**Supplied material**:
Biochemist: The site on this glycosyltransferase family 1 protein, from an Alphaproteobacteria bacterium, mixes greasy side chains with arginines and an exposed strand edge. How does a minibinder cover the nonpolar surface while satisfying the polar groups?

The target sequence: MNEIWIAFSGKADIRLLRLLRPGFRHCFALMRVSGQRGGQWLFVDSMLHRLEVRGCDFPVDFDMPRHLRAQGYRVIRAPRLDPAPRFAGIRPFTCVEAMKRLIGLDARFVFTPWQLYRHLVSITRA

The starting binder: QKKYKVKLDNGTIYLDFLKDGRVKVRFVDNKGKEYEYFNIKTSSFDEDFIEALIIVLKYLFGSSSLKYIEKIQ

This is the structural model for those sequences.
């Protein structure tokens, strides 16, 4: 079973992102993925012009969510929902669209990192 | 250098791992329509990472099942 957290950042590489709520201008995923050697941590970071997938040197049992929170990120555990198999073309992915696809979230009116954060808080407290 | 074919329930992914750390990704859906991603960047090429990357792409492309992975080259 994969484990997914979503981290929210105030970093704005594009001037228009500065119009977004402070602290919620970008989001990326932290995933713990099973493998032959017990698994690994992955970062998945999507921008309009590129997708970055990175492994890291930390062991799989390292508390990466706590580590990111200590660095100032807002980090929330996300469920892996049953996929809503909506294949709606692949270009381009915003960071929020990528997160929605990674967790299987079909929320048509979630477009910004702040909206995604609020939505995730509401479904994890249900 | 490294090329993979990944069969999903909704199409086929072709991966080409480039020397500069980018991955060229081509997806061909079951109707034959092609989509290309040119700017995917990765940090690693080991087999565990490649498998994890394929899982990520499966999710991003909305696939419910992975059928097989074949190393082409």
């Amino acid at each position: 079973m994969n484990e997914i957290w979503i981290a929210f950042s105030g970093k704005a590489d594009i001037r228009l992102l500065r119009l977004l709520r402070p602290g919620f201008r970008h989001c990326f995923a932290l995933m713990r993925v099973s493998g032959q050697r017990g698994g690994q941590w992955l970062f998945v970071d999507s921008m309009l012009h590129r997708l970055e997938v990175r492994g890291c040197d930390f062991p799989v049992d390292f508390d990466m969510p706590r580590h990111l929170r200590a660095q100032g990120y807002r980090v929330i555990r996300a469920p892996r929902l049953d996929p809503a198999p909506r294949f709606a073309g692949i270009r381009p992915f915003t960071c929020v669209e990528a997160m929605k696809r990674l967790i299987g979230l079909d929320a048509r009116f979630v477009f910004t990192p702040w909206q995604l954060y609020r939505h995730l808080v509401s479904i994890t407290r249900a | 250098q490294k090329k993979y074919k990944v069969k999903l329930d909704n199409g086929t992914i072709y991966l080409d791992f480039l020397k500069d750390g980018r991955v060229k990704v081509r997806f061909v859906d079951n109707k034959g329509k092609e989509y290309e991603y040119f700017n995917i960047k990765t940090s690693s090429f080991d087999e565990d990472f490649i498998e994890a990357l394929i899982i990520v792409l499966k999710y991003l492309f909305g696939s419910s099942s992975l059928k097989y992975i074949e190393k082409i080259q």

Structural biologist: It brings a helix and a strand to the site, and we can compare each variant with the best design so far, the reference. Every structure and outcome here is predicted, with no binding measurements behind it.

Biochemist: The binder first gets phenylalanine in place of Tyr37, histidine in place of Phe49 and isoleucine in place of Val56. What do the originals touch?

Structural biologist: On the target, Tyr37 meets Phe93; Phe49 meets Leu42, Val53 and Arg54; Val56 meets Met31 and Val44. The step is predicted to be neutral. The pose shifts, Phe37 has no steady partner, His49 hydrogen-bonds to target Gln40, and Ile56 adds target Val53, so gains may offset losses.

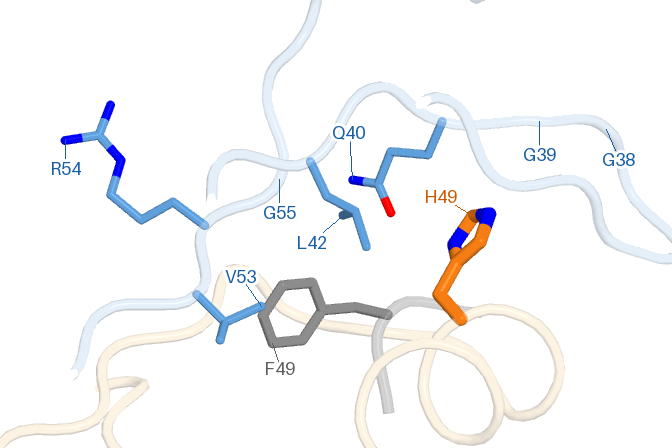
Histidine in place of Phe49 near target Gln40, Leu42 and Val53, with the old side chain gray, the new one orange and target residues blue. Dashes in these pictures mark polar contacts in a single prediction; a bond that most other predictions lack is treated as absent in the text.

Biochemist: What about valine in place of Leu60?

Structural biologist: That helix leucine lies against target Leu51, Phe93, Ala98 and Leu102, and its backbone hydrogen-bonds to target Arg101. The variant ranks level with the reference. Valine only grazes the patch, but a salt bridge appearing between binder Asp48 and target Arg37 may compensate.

**Directions**: The entries above need to be transcribed word for word, and the pictures stay out.

**Solution to this problem**:
Biochemist: The site on this glycosyltransferase family 1 protein, from an Alphaproteobacteria bacterium, mixes greasy side chains with arginines and an exposed strand edge. How does a minibinder cover the nonpolar surface while satisfying the polar groups?

The target sequence: MNEIWIAFSGKADIRLLRLLRPGFRHCFALMRVSGQRGGQWLFVDSMLHRLEVRGCDFPVDFDMPRHLRAQGYRVIRAPRLDPAPRFAGIRPFTCVEAMKRLIGLDARFVFTPWQLYRHLVSITRA

The starting binder: QKKYKVKLDNGTIYLDFLKDGRVKVRFVDNKGKEYEYFNIKTSSFDEDFIEALIIVLKYLFGSSSLKYIEKIQ

This is the structural model for those sequences.
């Protein structure tokens, strides 16, 4: 079973992102993925012009969510929902669209990192 | 250098791992329509990472099942 957290950042590489709520201008995923050697941590970071997938040197049992929170990120555990198999073309992915696809979230009116954060808080407290 | 074919329930992914750390990704859906991603960047090429990357792409492309992975080259 994969484990997914979503981290929210105030970093704005594009001037228009500065119009977004402070602290919620970008989001990326932290995933713990099973493998032959017990698994690994992955970062998945999507921008309009590129997708970055990175492994890291930390062991799989390292508390990466706590580590990111200590660095100032807002980090929330996300469920892996049953996929809503909506294949709606692949270009381009915003960071929020990528997160929605990674967790299987079909929320048509979630477009910004702040909206995604609020939505995730509401479904994890249900 | 490294090329993979990944069969999903909704199409086929072709991966080409480039020397500069980018991955060229081509997806061909079951109707034959092609989509290309040119700017995917990765940090690693080991087999565990490649498998994890394929899982990520499966999710991003909305696939419910992975059928097989074949190393082409």
């Amino acid at each position: 079973m994969n484990e997914i957290w979503i981290a929210f950042s105030g970093k704005a590489d594009i001037r228009l992102l500065r119009l977004l709520r402070p602290g919620f201008r970008h989001c990326f995923a932290l995933m713990r993925v099973s493998g032959q050697r017990g698994g690994q941590w992955l970062f998945v970071d999507s921008m309009l012009h590129r997708l970055e997938v990175r492994g890291c040197d930390f062991p799989v049992d390292f508390d990466m969510p706590r580590h990111l929170r200590a660095q100032g990120y807002r980090v929330i555990r996300a469920p892996r929902l049953d996929p809503a198999p909506r294949f709606a073309g692949i270009r381009p992915f915003t960071c929020v669209e990528a997160m929605k696809r990674l967790i299987g979230l079909d929320a048509r009116f979630v477009f910004t990192p702040w909206q995604l954060y609020r939505h995730l808080v509401s479904i994890t407290r249900a | 250098q490294k090329k993979y074919k990944v069969k999903l329930d909704n199409g086929t992914i072709y991966l080409d791992f480039l020397k500069d750390g980018r991955v060229k990704v081509r997806f061909v859906d079951n109707k034959g329509k092609e989509y290309e991603y040119f700017n995917i960047k990765t940090s690693s090429f080991d087999e565990d990472f490649i498998e994890a990357l394929i899982i990520v792409l499966k999710y991003l492309f909305g696939s419910s099942s992975l059928k097989y992975i074949e190393k082409i080259q």

Structural biologist: It brings a helix and a strand to the site, and we can compare each variant with the best design so far, the reference. Every structure and outcome here is predicted, with no binding measurements behind it.

Biochemist: The binder first gets phenylalanine in place of Tyr37, histidine in place of Phe49 and isoleucine in place of Val56. What do the originals touch?

Structural biologist: On the target, Tyr37 meets Phe93; Phe49 meets Leu42, Val53 and Arg54; Val56 meets Met31 and Val44. The step is predicted to be neutral. The pose shifts, Phe37 has no steady partner, His49 hydrogen-bonds to target Gln40, and Ile56 adds target Val53, so gains may offset losses.

Histidine in place of Phe49 near target Gln40, Leu42 and Val53, with the old side chain gray, the new one orange and target residues blue. Dashes in these pictures mark polar contacts in a single prediction; a bond that most other predictions lack is treated as absent in the text.

Biochemist: What about valine in place of Leu60?

Structural biologist: That helix leucine lies against target Leu51, Phe93, Ala98 and Leu102, and its backbone hydrogen-bonds to target Arg101. The variant ranks level with the reference. Valine only grazes the patch, but a salt bridge appearing between binder Asp48 and target Arg37 may compensate.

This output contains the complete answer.